First, SENS has a coherent structure. It classifies the many different types of damage into just seven categories (such as loss of cells via cell death not balanced by cell division and differentiation, or accumulation of molecular “garbage” consisting of metabolic byproducts that the body has no mechanism to destroy or excrete), and asserts that within each category there is a generic therapy (such as stem cell transplantation, or introduction of new catabolic enzymes found elsewhere in nature) that can reasonably be expected to work for all examples of damage within that category. By “generic” I mean that even though the therapy will certainly differ in detail (just what stem cells, or what enzymes) from one type of damage to another, the essence of the method will not. This means that the inherent complexity of SENS is far lower than for geriatric medicine; developing a new therapy for a new type of damage will be much more straightforward if it can be done by just modifying the details of something that has already been developed.

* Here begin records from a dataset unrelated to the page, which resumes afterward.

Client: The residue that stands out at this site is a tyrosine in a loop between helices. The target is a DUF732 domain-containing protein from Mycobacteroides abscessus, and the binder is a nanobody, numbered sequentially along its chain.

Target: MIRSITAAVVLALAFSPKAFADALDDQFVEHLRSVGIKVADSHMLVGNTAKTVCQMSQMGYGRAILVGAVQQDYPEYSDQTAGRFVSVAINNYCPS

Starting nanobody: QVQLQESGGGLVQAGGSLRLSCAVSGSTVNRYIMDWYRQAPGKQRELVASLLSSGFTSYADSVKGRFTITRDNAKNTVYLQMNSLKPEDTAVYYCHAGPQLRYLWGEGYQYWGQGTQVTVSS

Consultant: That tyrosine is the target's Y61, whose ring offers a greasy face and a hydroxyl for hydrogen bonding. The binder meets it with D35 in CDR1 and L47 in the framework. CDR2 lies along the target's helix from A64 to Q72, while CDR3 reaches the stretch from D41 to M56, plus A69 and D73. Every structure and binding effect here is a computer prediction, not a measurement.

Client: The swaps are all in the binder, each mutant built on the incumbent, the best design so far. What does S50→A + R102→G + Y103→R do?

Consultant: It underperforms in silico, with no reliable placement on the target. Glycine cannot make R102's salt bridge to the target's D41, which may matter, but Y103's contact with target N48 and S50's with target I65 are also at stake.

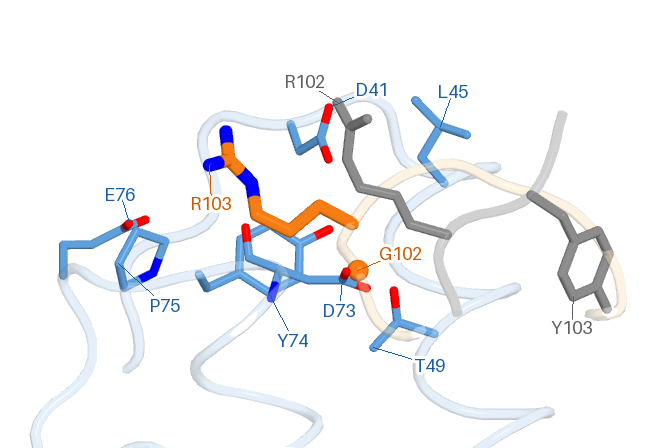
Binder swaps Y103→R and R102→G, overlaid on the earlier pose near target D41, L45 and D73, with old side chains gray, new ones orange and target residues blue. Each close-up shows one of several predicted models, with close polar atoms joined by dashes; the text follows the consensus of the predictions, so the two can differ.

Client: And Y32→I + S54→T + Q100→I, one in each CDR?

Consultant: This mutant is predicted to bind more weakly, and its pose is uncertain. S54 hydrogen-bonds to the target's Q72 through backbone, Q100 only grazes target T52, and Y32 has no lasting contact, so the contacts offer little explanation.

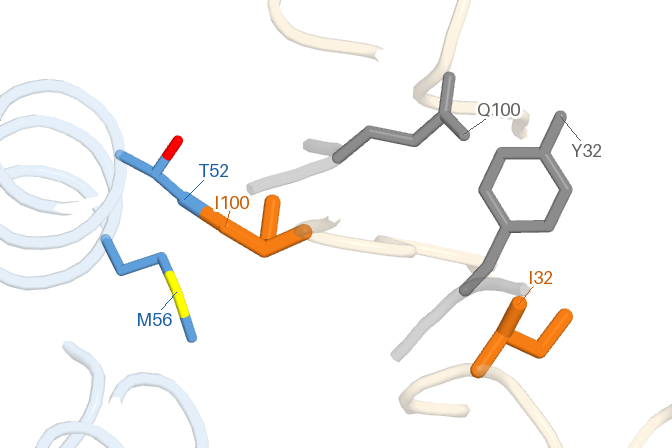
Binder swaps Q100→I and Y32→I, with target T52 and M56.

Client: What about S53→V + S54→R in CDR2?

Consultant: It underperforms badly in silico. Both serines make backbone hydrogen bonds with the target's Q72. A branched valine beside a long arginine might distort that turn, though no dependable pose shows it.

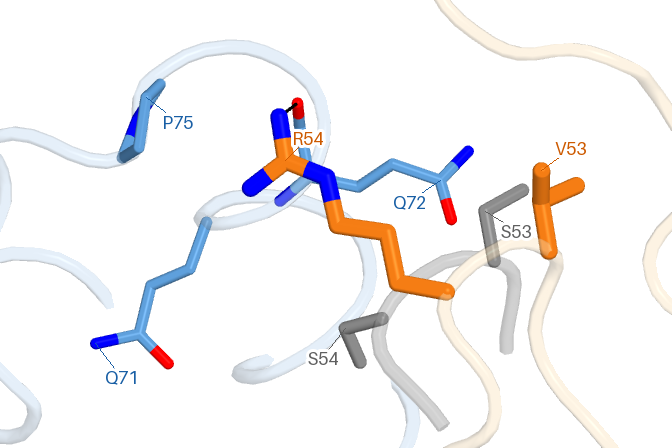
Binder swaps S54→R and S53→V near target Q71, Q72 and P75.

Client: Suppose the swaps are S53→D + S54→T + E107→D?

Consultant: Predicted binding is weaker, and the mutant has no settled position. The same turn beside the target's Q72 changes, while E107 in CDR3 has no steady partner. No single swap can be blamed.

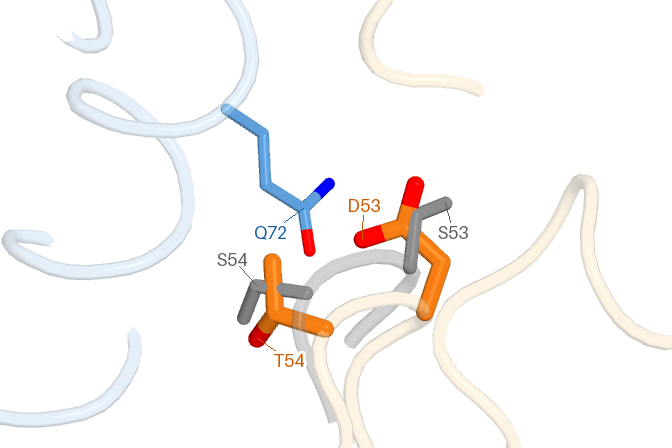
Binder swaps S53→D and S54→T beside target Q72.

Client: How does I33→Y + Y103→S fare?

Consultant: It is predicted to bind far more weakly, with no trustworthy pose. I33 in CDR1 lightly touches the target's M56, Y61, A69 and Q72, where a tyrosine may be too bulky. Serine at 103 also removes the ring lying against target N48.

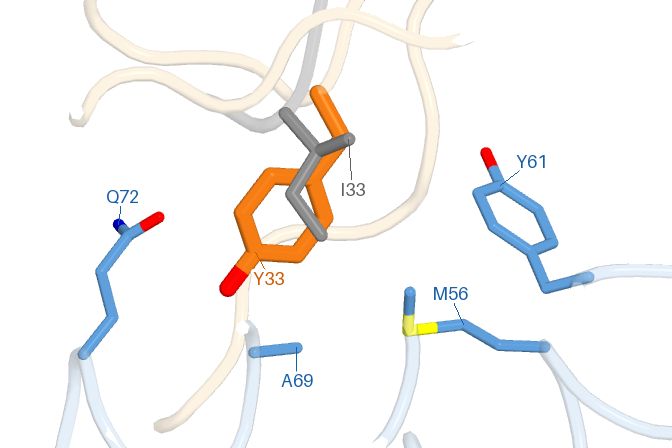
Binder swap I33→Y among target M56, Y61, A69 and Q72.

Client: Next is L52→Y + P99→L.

Second, SENS is mainly designed to target damage that is not yet abundant enough to have become pathogenic. This can be stated in another way: the damage is not participating in metabolism at the time it is targeted. Why is this so important? Because the most fundamental obstacle to the efficacy of any combination therapy is the multiplicity of interactions of its components with each other, and the most fundamental obstacle to the efficacy of any therapy is the side effects arising from the good things that its target is doing at the same time as doing bad things, such as the fact that statins reduce cholesterol (a vital molecule) as well as reducing oxysterols (the actual problem), or that reducing free radical levels (as dietary antioxidants are designed to do) diminishes their signaling function as well as their toxicity. In the case of SENS, the targets are not doing anything while they are at sub-pathogenic levels, so these challenges are hugely reduced.

Third, it is becoming progressively less plausible that the SENS classification is incomplete. Even though the past decade has certainly seen the discovery of important new types of damage in aging, every one of them is unequivocally an example of a SENS category. While this is of course only a circumstantial argument, and SENS Research Foundation is indeed funding work to identify other damage, it is becoming hard to deny that this seven-point classification is standing the test of time.

Putting all this together, I believe that there is now a decisive case for pursuing the “knob-twiddling” and SENS approaches in tandem if we are seeking to save the most lives and alleviate the most suffering in the long term. The above considerations certainly do not add up to the conclusion that SENS is easy, and I think it is highly likely that we will identify and implement the best possible knob-twiddling options well before we implement SENS. However, if we objectively evaluate the risk that those best options will only deliver a modest postponement of aging, especially for those who are already in middle age when they are developed (which is not the case for “rejuvenation” options such as SENS), and if we further evaluate the difficulty of developing each of the SENS components and (via the above arguments) what this says for the likely timeframe for making the whole of SENS work, it is in my view inescapeable that we must pursue both alternatives as aggressively as possible.